VEGF blockers have a problem. Their actions are temporary. After several weeks the fluid recurs and the patient requires another injection. When the VEGF blockers were developed there was no way to tell when the fluid recurred. So the companies recommended that the eye injections be repeated every month. Soon doctors realized that they could use OCT to detect the fluid recurrence, and this would spare unnecessary injections. Currently, patients receive an initial series of 3 monthly injections. After this, they use OCT to examine the eye every month. They give the injections only when the fluid begins to recur. Many patients can go 3 or 4 months between injections. This regimen spares the patient from painful needle sticks in the eye. It also cuts costs. One estimate indicated that by 2015 OCT had saved $9 billion in drug costs.

I will conclude by addressing the most notable aspect of the OCT invention. It illustrates the awesome power of collaboration between physicians, scientists, and engineers. The physicians identified the need.
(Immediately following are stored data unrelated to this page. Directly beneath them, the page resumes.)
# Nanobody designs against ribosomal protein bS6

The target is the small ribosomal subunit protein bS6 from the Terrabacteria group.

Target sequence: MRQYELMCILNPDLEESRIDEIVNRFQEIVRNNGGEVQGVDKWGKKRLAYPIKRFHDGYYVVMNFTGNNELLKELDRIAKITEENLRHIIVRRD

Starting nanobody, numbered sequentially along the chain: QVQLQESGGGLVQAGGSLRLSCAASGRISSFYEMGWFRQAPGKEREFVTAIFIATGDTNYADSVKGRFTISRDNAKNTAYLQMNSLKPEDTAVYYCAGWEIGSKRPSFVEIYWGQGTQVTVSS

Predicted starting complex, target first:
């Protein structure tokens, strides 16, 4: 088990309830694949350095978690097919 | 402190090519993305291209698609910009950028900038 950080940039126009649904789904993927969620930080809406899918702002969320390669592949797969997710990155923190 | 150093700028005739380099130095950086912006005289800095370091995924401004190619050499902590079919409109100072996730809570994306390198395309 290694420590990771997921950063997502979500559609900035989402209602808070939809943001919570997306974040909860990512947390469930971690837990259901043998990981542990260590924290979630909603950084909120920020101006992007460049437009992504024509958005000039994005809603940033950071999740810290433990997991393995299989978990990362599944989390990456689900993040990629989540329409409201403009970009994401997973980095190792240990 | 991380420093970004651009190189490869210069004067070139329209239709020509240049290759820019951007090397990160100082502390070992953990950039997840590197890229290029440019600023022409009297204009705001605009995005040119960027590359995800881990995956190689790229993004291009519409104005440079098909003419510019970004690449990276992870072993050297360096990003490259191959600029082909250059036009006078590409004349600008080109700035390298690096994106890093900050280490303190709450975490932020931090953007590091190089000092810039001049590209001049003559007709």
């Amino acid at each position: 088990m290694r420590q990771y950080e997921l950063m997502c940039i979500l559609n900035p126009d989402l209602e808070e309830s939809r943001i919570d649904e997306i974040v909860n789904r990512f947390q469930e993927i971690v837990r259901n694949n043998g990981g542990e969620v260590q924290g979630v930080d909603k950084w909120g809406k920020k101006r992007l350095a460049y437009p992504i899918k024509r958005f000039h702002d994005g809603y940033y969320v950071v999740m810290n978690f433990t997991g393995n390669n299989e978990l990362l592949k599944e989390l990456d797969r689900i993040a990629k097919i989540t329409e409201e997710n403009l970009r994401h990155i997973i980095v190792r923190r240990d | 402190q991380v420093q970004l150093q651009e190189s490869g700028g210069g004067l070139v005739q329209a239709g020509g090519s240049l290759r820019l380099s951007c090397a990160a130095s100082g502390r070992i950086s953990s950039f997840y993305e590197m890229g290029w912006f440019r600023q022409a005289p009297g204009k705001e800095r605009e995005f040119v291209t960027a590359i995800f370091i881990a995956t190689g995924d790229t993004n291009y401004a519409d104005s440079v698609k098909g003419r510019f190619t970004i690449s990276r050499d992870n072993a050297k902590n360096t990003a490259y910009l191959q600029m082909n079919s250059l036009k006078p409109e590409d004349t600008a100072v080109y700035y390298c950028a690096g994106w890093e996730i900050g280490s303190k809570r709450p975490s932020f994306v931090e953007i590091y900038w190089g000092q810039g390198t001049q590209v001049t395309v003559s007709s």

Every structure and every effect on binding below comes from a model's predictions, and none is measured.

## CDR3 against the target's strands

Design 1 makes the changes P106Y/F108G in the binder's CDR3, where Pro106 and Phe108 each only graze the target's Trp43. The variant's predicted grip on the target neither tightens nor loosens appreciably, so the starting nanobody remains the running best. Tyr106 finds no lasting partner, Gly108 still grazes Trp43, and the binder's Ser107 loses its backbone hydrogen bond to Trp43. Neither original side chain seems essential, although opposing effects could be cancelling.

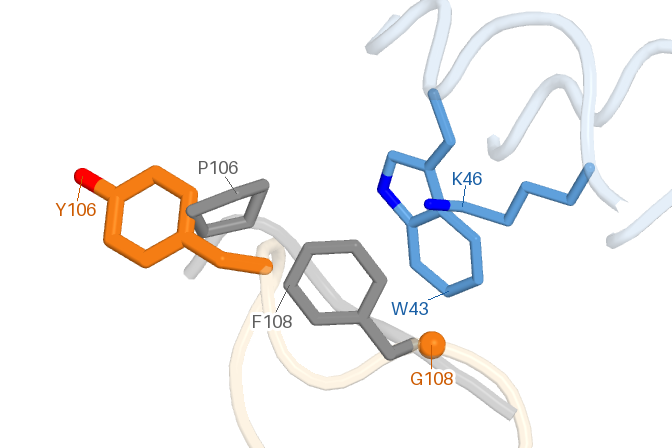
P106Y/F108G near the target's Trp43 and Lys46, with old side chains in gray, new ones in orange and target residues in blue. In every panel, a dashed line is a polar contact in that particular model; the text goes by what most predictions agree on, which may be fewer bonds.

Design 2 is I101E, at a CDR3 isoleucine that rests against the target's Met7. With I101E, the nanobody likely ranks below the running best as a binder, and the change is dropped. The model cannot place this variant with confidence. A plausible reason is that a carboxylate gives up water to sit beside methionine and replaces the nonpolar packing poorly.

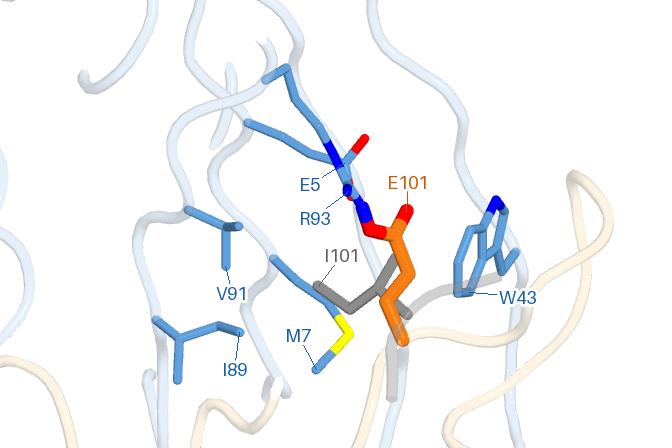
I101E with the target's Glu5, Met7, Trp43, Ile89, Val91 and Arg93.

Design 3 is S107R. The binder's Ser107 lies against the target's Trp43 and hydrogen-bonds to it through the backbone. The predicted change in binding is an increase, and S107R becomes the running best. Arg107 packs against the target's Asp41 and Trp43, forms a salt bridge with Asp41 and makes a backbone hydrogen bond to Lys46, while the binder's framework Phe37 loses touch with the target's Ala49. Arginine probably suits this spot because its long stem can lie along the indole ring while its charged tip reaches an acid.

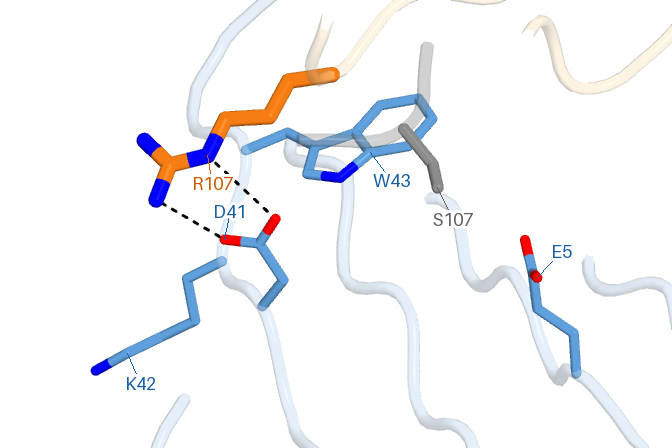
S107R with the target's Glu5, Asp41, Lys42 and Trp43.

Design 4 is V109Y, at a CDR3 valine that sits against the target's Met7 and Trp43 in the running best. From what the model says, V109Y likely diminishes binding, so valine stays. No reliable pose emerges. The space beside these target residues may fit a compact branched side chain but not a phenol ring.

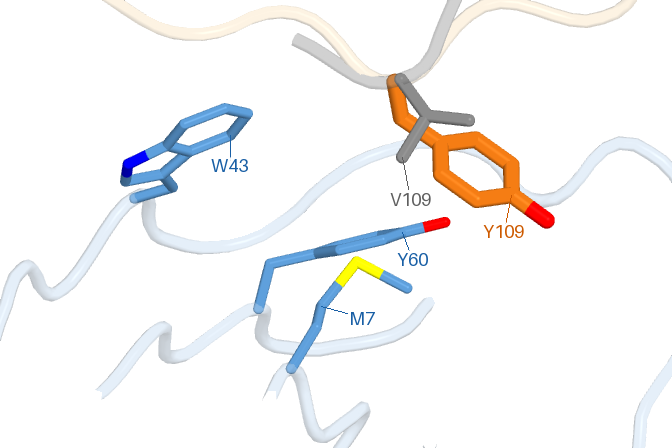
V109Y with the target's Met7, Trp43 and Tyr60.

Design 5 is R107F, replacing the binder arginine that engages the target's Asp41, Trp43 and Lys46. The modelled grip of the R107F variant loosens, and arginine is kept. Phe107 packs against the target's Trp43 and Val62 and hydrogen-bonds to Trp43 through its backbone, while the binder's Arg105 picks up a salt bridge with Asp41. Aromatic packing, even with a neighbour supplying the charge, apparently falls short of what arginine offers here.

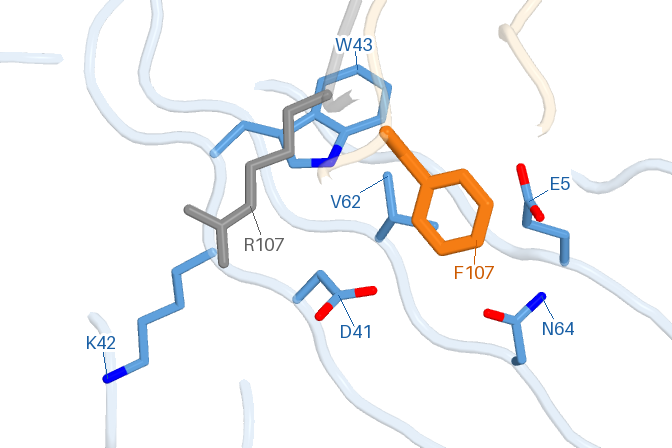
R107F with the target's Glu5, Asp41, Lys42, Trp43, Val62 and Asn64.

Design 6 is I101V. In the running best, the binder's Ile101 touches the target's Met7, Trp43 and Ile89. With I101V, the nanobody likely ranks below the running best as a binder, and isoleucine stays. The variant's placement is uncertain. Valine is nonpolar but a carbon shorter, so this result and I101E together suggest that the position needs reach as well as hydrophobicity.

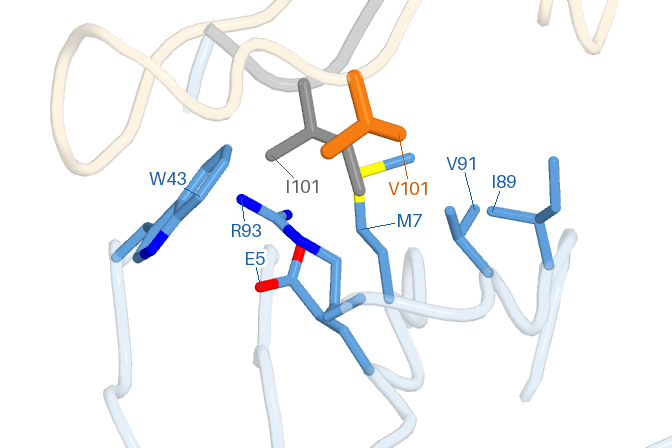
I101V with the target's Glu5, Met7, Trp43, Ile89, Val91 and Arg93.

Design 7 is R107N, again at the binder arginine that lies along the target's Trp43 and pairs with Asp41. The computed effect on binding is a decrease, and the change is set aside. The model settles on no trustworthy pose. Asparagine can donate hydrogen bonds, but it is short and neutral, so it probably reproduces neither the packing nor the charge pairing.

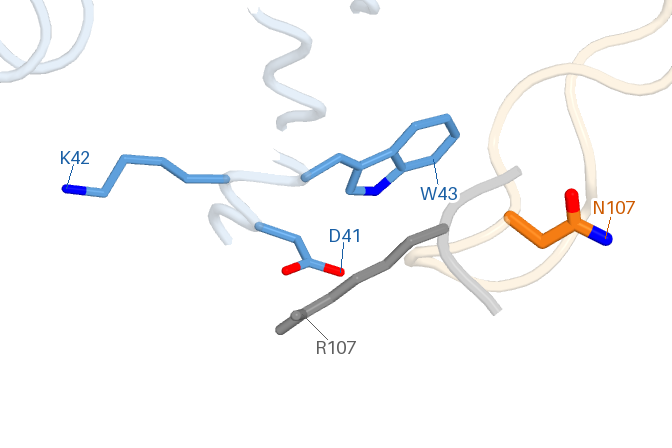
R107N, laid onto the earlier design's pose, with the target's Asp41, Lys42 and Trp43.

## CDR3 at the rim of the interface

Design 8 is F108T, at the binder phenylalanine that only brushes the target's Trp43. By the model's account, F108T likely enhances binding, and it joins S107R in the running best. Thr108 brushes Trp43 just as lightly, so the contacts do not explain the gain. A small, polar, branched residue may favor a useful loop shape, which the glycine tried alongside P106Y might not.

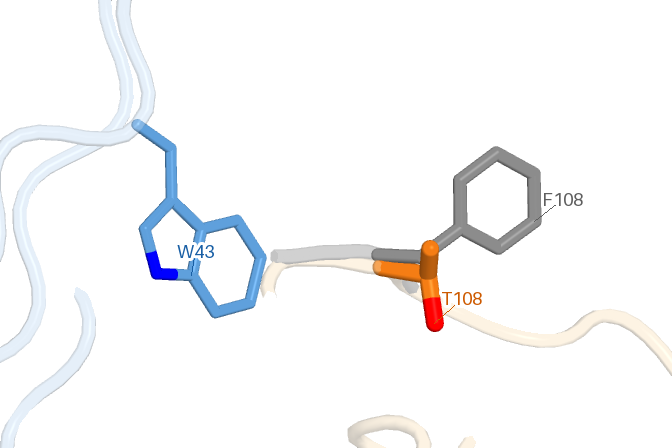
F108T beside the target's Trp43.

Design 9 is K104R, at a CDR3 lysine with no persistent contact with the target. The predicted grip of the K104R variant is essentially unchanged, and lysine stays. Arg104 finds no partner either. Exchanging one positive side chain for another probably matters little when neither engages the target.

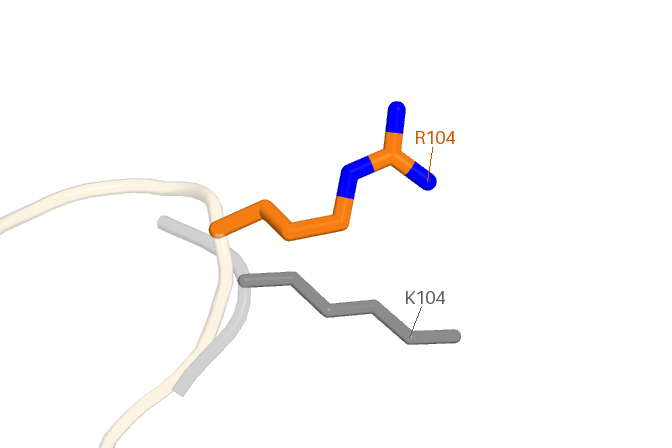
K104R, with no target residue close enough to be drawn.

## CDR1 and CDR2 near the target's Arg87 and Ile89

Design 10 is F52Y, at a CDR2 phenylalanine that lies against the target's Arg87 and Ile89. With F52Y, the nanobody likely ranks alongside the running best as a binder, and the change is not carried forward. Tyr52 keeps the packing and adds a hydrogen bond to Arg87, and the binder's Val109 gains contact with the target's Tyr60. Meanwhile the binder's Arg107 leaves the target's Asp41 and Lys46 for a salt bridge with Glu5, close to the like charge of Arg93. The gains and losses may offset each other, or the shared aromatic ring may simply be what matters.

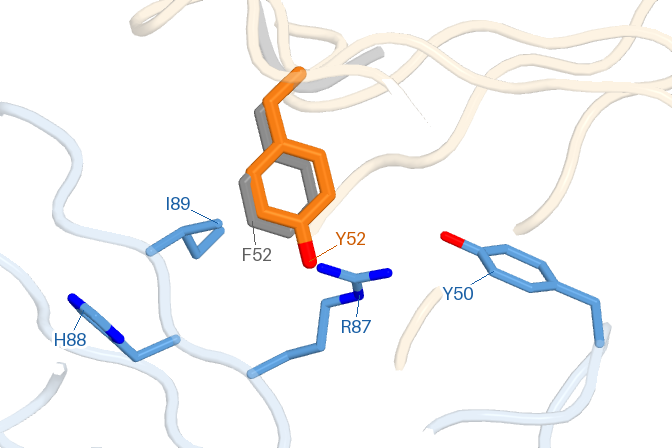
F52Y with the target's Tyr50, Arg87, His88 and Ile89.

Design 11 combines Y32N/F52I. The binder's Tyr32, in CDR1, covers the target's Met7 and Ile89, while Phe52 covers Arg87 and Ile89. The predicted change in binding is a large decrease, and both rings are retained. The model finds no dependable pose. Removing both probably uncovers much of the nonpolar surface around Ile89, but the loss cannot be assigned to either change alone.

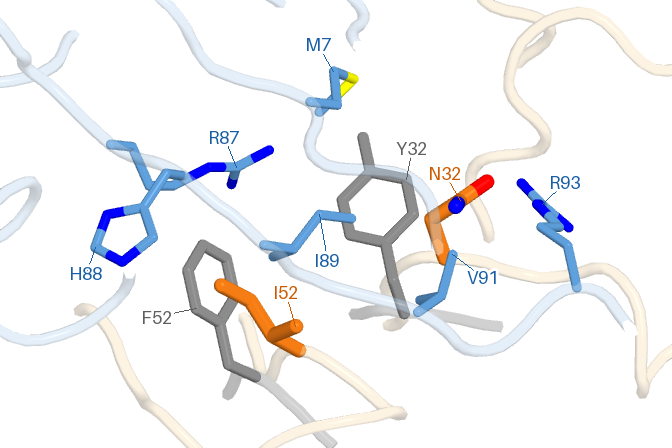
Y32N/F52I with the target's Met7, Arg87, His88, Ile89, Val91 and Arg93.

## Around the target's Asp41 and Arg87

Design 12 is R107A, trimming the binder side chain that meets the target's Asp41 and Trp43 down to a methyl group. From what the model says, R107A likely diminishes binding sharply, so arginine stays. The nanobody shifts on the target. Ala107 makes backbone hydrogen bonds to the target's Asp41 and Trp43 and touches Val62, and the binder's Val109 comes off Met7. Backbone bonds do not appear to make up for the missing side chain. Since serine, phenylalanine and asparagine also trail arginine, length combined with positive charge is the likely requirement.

The scientists provided the theory. The engineers built the machine, and the physicians figured out how to use it. The collaboration was energized by a 26 year-old medical student working on a PhD degree. Today clinical/scientific collaboration is threatened. Here are 3 reasons: 1) The public distrusts science. 2) Medical schools are consumed with the economics of patient care. And 3) Companies that invent drugs and devices are vilified as rapacious exploiters of the poor.

Fortunately, we have institutions like the Lasker Foundation that honor science. We also have people like you in this audience who invest their time to learn about discovery. You are our hope for the future. So let’s conclude with a round of applause for our honorees, for the Lasker Foundation, and for you, the enlightened audience.